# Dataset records
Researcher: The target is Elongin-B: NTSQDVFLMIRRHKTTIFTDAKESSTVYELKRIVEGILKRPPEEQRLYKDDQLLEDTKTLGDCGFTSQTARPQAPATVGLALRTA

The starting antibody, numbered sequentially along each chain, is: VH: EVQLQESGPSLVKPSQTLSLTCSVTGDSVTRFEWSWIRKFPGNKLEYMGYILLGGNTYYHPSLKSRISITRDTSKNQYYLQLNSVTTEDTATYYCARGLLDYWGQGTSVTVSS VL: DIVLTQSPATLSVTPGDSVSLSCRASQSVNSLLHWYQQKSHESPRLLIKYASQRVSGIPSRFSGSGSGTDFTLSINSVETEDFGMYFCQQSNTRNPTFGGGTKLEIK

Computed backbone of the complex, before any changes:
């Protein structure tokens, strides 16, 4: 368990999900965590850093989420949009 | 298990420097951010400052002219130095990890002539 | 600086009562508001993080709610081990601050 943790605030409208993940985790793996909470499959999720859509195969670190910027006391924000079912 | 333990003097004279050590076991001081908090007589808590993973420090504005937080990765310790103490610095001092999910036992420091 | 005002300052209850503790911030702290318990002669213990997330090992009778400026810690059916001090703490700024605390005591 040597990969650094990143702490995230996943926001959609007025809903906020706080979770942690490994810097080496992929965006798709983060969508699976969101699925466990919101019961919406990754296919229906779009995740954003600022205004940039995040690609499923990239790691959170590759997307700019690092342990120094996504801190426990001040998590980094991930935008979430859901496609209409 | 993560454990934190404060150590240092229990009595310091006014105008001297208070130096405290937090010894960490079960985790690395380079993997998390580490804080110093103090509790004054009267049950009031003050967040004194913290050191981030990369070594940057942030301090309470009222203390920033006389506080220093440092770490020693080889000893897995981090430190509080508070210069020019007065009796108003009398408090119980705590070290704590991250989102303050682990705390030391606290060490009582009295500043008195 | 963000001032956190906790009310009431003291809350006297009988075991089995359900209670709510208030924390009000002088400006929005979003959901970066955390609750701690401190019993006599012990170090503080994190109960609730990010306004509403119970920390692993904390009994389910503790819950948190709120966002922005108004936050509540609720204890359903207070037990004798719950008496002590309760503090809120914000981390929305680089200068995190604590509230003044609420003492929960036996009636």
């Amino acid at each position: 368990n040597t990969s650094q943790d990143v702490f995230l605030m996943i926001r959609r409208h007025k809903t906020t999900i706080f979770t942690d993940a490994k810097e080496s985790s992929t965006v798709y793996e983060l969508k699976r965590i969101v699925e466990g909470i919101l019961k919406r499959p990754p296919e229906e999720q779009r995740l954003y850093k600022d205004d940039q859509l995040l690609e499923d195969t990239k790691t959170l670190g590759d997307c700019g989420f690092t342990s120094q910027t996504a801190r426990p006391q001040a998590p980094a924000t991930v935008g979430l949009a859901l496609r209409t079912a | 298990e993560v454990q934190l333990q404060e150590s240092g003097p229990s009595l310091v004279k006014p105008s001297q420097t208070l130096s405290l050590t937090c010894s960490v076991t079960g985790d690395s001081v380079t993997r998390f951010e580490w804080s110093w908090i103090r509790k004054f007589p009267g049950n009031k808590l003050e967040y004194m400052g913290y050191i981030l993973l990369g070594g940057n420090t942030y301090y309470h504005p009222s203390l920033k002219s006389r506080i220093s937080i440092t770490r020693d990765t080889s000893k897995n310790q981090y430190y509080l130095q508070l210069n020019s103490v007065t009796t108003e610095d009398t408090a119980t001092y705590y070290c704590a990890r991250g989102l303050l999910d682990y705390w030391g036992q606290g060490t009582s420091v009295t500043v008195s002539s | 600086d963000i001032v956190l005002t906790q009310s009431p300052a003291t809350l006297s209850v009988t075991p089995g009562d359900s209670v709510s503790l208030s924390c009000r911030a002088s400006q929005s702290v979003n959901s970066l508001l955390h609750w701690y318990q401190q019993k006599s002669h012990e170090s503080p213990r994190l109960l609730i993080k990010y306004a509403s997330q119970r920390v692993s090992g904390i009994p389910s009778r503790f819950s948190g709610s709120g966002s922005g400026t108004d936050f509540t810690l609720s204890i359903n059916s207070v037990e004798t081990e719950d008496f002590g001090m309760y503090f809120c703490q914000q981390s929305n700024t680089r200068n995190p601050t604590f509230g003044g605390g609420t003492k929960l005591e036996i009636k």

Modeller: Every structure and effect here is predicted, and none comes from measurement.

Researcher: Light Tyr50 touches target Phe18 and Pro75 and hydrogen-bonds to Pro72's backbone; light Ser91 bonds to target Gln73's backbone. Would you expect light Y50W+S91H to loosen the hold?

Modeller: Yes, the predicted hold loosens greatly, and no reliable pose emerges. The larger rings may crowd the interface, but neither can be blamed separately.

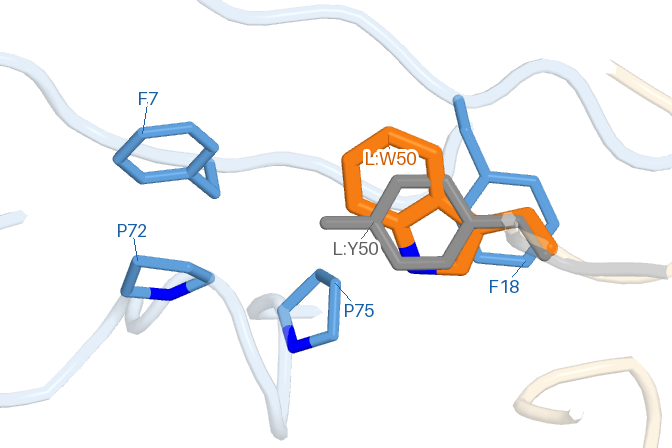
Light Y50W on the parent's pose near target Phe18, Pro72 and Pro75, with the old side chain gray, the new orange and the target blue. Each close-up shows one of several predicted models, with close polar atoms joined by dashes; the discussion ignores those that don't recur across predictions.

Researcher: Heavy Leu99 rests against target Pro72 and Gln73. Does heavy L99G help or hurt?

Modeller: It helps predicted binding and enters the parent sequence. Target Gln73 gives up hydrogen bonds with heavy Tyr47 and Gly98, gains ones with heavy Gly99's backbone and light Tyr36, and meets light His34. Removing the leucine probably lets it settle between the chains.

# Work order
Set down, exactly as they appear above, all lines from the one that has "The starting antibody, numbered" down to the one that has "Computed backbone of", including those two and no others.

# Response to the exercise
The starting antibody, numbered sequentially along each chain, is: VH: EVQLQESGPSLVKPSQTLSLTCSVTGDSVTRFEWSWIRKFPGNKLEYMGYILLGGNTYYHPSLKSRISITRDTSKNQYYLQLNSVTTEDTATYYCARGLLDYWGQGTSVTVSS VL: DIVLTQSPATLSVTPGDSVSLSCRASQSVNSLLHWYQQKSHESPRLLIKYASQRVSGIPSRFSGSGSGTDFTLSINSVETEDFGMYFCQQSNTRNPTFGGGTKLEIK

Computed backbone of the complex, before any changes:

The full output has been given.